10A la necesidad de pruebas de la policía se une el olvido sistemático e imperdonable del gran axioma de toda investigación filológica rigurosa: ¡Hay que ir a los textos! En ellos están todas las soluciones, y el texto lo dice claramente: “Shamlaparson ha sido muerta”.

11Solo los más allegados conocen mi profunda pasión por la lectura del gran orador, único método para regresar a la calma cuando me siento atrapado en una tormenta mental.

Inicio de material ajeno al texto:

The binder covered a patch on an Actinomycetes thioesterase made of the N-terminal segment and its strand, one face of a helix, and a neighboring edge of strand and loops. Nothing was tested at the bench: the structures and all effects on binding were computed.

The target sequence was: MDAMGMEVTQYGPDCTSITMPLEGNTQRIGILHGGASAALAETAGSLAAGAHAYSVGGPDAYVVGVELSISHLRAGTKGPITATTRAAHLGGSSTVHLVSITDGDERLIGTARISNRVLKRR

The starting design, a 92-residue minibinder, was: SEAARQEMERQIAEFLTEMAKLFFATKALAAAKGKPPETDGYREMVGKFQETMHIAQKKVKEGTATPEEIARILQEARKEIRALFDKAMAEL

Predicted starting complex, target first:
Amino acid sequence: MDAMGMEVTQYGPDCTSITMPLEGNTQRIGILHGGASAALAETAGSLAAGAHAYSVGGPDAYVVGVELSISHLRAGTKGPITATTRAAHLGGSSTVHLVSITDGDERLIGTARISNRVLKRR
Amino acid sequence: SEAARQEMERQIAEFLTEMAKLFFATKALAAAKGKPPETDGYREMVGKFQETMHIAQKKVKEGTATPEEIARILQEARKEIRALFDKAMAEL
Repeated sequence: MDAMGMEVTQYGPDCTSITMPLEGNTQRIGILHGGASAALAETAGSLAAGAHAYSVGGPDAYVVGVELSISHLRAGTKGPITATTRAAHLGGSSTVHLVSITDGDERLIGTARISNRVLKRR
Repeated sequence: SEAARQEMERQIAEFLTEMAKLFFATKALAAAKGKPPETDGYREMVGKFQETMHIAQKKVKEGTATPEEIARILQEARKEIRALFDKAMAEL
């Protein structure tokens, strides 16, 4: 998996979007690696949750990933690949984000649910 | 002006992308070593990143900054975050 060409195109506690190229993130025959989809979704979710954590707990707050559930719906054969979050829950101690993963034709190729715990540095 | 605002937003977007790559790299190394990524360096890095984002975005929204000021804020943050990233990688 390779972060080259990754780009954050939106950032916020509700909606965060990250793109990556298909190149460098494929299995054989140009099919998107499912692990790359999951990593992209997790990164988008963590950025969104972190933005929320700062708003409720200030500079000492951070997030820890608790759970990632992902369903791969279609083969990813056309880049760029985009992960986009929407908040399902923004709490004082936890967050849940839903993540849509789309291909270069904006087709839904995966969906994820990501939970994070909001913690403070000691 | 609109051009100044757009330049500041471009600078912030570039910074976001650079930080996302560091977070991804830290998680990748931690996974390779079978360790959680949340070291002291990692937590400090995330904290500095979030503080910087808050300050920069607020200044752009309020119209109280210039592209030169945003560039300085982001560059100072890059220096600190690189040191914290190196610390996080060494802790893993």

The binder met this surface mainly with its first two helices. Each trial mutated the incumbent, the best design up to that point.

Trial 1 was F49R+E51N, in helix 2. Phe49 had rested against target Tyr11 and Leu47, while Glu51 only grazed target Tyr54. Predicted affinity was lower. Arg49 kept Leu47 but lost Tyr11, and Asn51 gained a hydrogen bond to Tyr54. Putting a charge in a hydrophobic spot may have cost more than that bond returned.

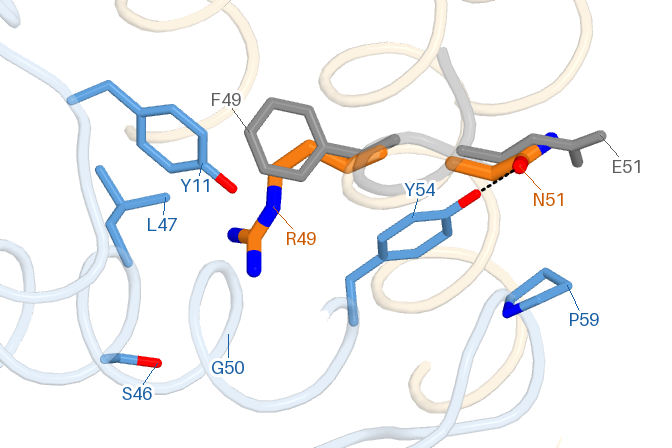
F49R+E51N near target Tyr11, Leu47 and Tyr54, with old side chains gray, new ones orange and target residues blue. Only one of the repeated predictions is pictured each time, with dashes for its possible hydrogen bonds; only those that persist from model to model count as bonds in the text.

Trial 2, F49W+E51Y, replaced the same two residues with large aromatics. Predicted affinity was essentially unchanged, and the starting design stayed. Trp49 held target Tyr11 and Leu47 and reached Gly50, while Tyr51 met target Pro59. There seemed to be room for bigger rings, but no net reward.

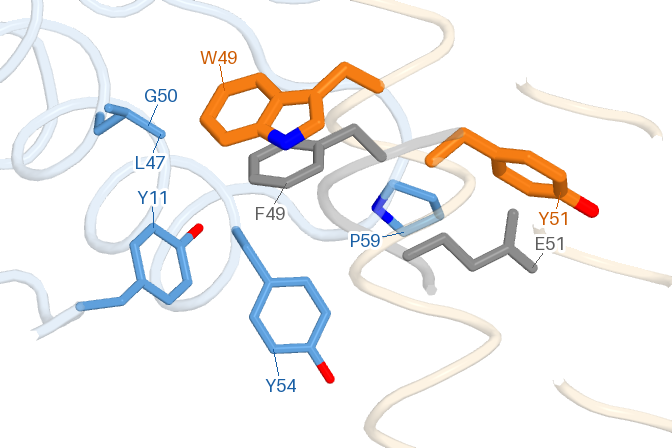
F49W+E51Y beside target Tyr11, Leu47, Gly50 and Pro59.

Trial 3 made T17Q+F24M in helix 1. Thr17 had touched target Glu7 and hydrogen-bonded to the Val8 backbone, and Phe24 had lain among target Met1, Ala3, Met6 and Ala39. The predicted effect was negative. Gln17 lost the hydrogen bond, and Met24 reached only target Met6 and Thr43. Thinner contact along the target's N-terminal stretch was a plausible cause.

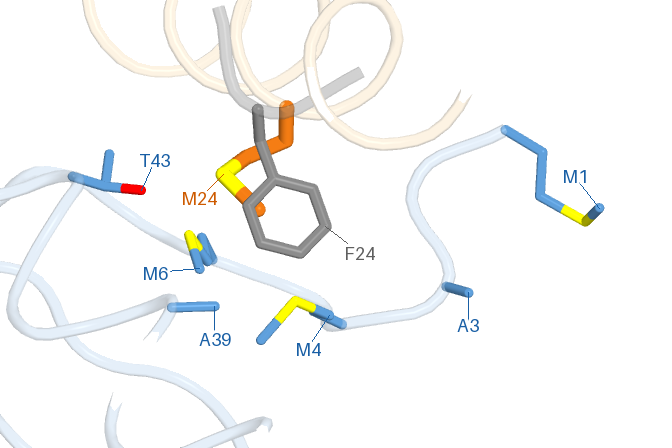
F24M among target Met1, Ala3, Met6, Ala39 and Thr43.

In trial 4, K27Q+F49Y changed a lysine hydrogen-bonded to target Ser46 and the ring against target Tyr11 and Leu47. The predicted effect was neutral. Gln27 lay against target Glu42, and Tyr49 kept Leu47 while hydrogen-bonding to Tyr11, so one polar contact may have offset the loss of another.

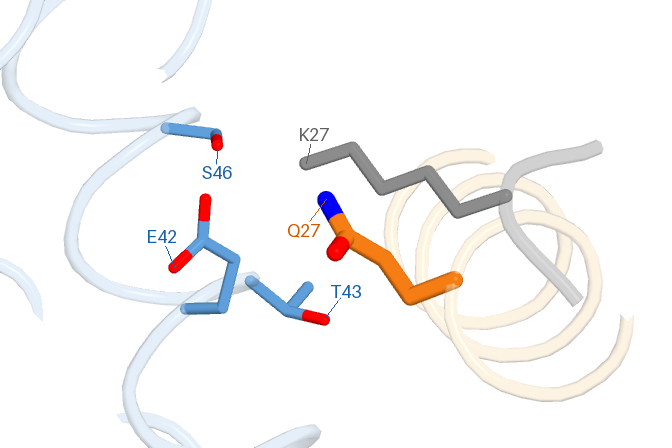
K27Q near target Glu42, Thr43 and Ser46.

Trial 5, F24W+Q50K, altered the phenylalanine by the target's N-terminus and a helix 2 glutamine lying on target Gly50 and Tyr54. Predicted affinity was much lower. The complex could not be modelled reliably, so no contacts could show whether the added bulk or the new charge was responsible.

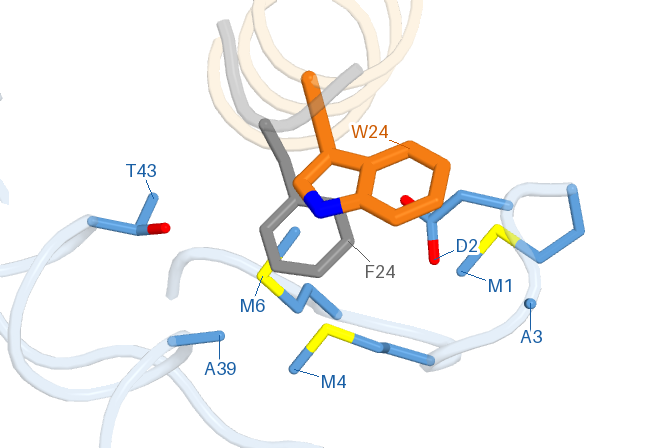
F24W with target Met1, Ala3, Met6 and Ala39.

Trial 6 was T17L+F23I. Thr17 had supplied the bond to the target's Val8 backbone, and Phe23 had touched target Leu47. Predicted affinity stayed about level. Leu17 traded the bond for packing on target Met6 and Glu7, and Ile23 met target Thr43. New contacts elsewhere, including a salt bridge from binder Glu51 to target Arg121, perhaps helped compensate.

12Como ya señalé en mi famoso artículo “Estructuras mentales de la “civiliantesdelación” ” , de 1998, para los habitantes que desarrollaron su cultura en el nacimiento del río Esla, las categorías espacio, tiempo y causalidad son confusas. No será hasta varias decenas de años después, cuando se desplacen al valle, que serán capaces de diferenciarlas, por superestrato lingüístico. “Atrás”, por tanto, significa también “antes”.

13Como señala el historiador romano Plubius T. Veredictus, eternamente ignorado por los investigadores, ciertos pueblos preromanos (ya demostré en otra publicación que se refiere, sin duda posible, a los “civiliantesdelacionenses”) tenían una relación más poderosa con la historia y era usual que los criminales confesasen sus crímenes aunque se les hubiese condenado a la pena capital, porque mayor castigo era mentir que ser ajusticiado. Ojalá ciertos alumnos aprendiesen de estas prácticas para sus exámenes.

14Driyeptur, como he señalado en otro lugar (Corbacho, 1996) es el padre de Shaidalufer, una mezcla entre filósofo y hombre lobo cuyo culto se hizo famoso incluso del otro lado de la Cordillera Cantábrica, para cuyos habitantes, los astures, se convirtió en un héroe, en especial durante las cruentas luchas con los pueblos cántabros.

15No quiero herir la sensibilidad de mis colegas al menospreciarles y resolver por ellos el misterio, cuya solución estoy seguro de que han encontrado hace mucho. En cualquier caso, si no fuera así, dentro de unos meses saldrá al mercado una edición anotada de las “Leyendas de Shaidalufer a su paso por el siglo XXI”, donde encontrarán todos los detalles.